A Camden County, North Carolina, family called 10 On Your Side about their experience with it.
Sharon Felton, her husband and their parrots have lived with Dirty Sock Syndrome for about five years.
The smell is believed caused by the buildup of mold and bacteria in the evaporator coil inside the heat pump.
10 On Your Side was there when the fourth evaporator coil in five years was delivered to the Felton home. That coil transfers or removes heat from the air that makes it cool. When the heat mixes with dust and moisture, that can create the nasty smells likened to dirty socks.
“It is unreal, and if you have ever smelled it you would know it is that bad,” Sharon Felton said.
The smell is as bad as stinking dirty socks coming from Felton’s heat pump when switching from heat mode to defrost to AC.
“I just broke down in tears. I had to hand the phone to him [pointing to her husband], I was so upset about this, and I am so over this, and worrying about our health, worry about what our parrots are breathing in.”
The Feltons called 10 On Your Side and mold remediation expert Harry Cannon to the home.
“We have found if we don’t pay attention to the HVAC system, then the contaminated air continuously circulates,” Cannon told us before setting up air sample tests.
Also there was George & Co. service technician Jeff Wines, who has had Dirty Sock Syndrome in his own home.
He was bringing into the Felton home the fourth evaporator coil in about five years.
“It is an epoxy coated on the coil, and essentially it prevents the mold and the bacteria, the mildew whatever they’ve determined causes Dirty Sock, it is suppose to prevent this.”
The problem is none of the new coils have solved the problem.
“It is embarrassing. We show up to a house, and they have this smell. I can start by cleaning the coils. Maybe it is something on the coil,” Wines adds.
Wines and his crew also installed a UV light that cuts down the mold inside the air handler, which Felton says has helped, but the problem has gone on too long.
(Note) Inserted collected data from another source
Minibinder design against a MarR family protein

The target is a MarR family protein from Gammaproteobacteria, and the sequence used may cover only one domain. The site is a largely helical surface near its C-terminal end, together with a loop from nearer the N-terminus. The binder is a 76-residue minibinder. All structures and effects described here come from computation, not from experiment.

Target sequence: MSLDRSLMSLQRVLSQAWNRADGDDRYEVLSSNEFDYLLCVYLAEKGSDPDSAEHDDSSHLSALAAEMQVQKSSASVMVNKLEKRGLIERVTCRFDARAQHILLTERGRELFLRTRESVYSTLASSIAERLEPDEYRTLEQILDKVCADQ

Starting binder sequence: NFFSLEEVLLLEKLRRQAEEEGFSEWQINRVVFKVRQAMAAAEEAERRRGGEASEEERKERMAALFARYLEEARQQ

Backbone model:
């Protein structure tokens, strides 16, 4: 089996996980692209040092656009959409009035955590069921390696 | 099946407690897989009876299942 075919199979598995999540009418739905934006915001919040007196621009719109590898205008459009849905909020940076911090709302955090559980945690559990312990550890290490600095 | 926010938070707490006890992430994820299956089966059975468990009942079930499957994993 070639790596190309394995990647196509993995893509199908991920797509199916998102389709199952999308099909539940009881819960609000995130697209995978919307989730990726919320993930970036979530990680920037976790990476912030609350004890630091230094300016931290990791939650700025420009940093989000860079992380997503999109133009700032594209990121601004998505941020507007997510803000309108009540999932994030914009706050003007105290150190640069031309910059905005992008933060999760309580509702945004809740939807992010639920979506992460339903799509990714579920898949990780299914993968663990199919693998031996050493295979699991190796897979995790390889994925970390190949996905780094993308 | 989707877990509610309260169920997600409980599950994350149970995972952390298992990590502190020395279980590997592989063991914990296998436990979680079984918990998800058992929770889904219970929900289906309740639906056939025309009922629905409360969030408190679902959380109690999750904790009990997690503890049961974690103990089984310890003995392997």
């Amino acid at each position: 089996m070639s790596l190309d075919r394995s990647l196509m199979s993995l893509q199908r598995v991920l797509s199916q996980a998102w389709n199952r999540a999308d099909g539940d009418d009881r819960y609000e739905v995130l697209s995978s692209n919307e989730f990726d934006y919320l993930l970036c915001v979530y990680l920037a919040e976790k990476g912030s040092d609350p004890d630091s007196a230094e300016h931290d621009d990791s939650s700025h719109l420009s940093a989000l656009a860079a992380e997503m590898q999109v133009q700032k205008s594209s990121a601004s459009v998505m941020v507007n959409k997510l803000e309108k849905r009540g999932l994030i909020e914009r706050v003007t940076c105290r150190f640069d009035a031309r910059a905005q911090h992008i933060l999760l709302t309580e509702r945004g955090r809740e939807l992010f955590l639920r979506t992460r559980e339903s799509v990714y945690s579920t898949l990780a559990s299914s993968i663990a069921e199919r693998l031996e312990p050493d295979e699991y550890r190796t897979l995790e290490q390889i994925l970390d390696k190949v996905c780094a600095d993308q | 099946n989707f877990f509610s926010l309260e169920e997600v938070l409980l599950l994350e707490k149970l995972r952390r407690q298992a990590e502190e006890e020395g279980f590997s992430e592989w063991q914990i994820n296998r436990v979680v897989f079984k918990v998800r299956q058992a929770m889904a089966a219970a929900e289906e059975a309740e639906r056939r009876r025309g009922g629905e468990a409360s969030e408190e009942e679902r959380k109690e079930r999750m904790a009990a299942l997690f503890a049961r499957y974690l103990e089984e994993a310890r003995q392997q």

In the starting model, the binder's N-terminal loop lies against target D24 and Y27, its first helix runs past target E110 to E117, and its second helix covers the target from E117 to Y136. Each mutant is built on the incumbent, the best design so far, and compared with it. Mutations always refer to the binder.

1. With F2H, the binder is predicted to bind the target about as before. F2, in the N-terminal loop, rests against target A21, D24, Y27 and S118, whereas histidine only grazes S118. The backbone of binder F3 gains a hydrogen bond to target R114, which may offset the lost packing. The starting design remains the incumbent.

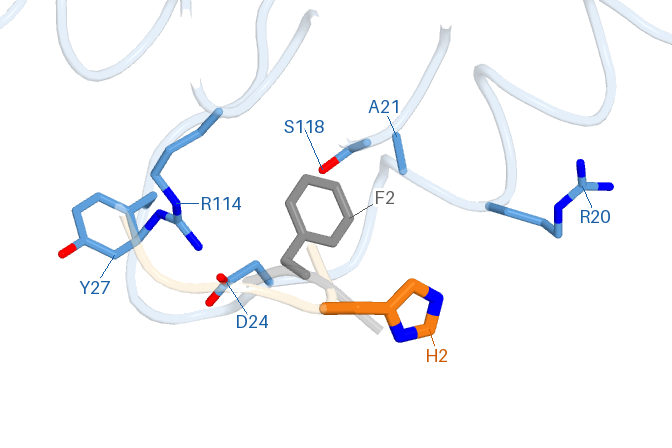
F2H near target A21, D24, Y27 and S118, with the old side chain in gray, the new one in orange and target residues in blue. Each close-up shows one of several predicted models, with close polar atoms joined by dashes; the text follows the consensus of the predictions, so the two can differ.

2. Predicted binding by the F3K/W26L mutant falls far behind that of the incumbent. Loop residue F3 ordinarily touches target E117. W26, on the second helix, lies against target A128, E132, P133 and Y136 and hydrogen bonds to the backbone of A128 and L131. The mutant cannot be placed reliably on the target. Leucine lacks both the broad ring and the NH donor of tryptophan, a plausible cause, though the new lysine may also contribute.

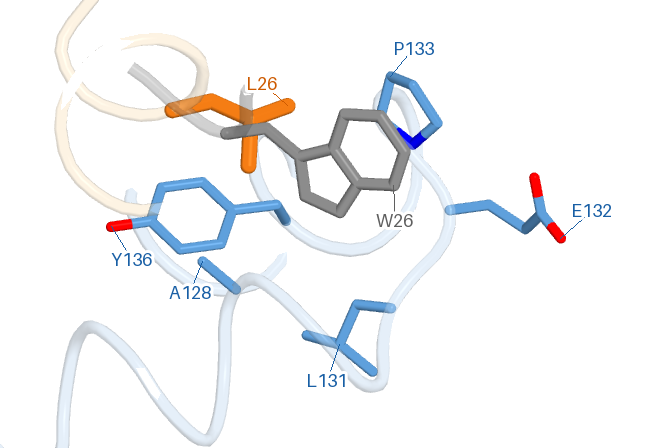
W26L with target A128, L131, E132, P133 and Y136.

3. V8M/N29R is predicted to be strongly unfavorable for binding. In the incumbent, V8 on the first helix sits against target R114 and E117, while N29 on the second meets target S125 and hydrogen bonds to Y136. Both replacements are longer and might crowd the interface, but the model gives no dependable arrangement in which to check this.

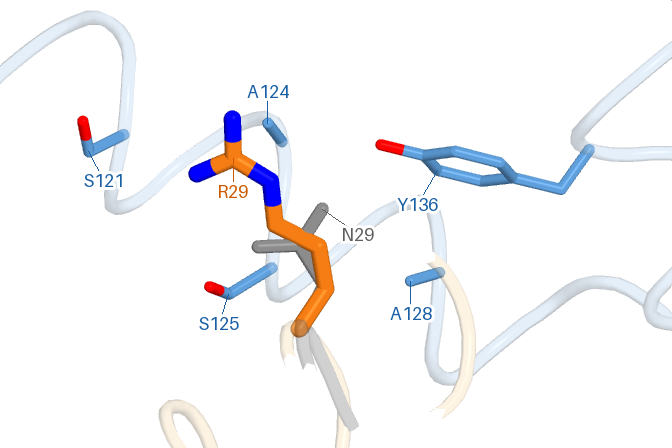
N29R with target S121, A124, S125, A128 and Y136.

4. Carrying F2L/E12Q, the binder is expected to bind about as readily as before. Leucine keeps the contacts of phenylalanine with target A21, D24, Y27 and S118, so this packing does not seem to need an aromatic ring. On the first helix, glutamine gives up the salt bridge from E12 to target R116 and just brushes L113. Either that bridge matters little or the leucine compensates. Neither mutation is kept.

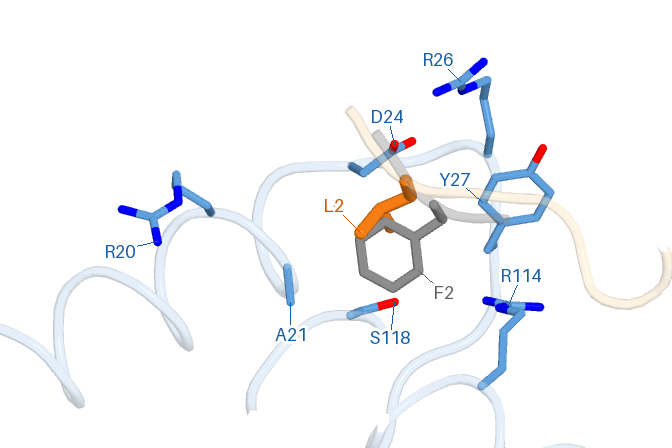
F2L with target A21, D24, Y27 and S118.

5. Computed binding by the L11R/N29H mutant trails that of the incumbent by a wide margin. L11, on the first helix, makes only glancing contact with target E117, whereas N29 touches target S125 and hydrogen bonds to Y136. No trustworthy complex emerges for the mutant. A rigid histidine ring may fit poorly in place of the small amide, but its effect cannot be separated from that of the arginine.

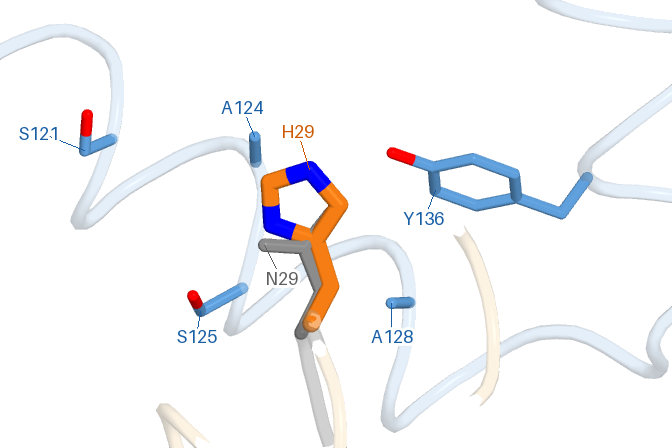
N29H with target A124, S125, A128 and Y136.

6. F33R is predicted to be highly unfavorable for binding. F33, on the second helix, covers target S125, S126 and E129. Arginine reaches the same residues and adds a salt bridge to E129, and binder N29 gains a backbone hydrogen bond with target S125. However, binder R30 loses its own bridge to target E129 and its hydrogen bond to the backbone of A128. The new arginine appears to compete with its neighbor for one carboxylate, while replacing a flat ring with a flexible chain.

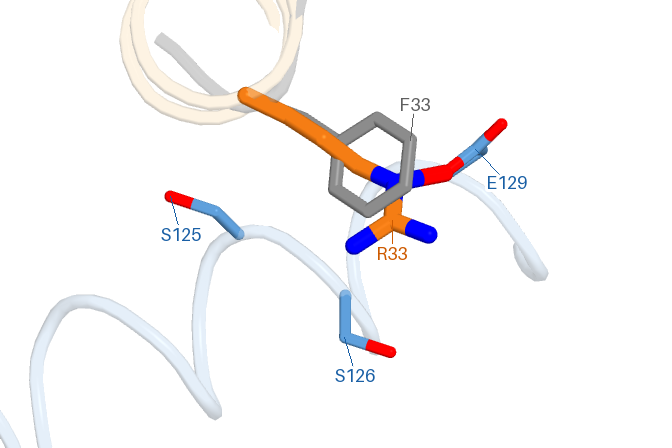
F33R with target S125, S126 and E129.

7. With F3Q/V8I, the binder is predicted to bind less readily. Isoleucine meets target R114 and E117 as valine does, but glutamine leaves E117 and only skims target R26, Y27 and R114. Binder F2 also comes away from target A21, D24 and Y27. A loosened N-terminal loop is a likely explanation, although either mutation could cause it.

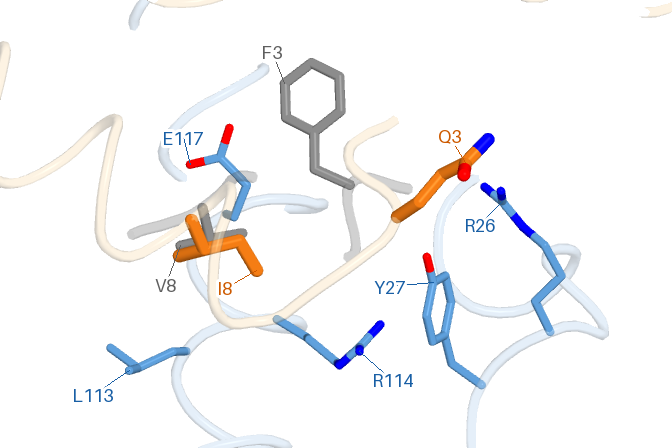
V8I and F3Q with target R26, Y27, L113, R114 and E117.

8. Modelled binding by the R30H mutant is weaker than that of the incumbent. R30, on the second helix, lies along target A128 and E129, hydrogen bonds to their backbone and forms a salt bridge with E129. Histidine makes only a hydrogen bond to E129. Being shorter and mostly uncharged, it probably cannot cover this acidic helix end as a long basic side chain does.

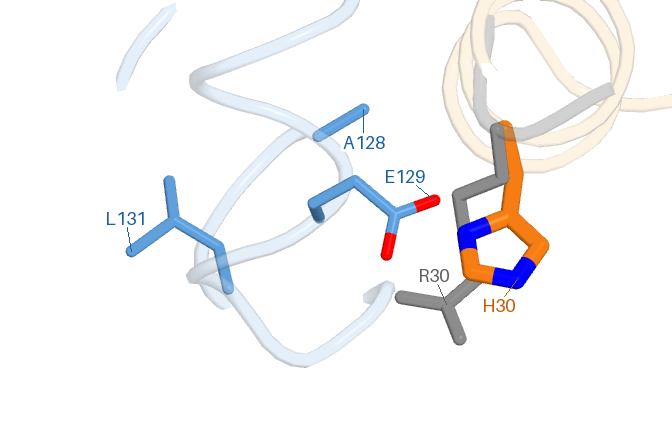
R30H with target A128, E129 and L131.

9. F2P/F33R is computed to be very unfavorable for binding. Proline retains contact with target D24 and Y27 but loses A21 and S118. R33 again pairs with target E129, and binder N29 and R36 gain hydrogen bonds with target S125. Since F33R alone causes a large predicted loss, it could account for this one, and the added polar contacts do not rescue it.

“It is very frustrating to have a problem, a known problem, and not be offered solid information on how to prevent it,” Wines said.
10 On Your Side wanted to smell dirty socks in the air, so they turned on the heat, switched to AC and we waited, and waited, but the circumstances weren’t right to have the Dirty Sock Syndrome in the air.
Wines added, “the customer here is experiencing the dirty sock smell, and no one can explain why.”
According to industry research, the mold and bacteria that apparently help create the smell are not deadly.
However, if you have allergies, or asthma, that can complicate your reaction to the Dirty Sock Syndrome.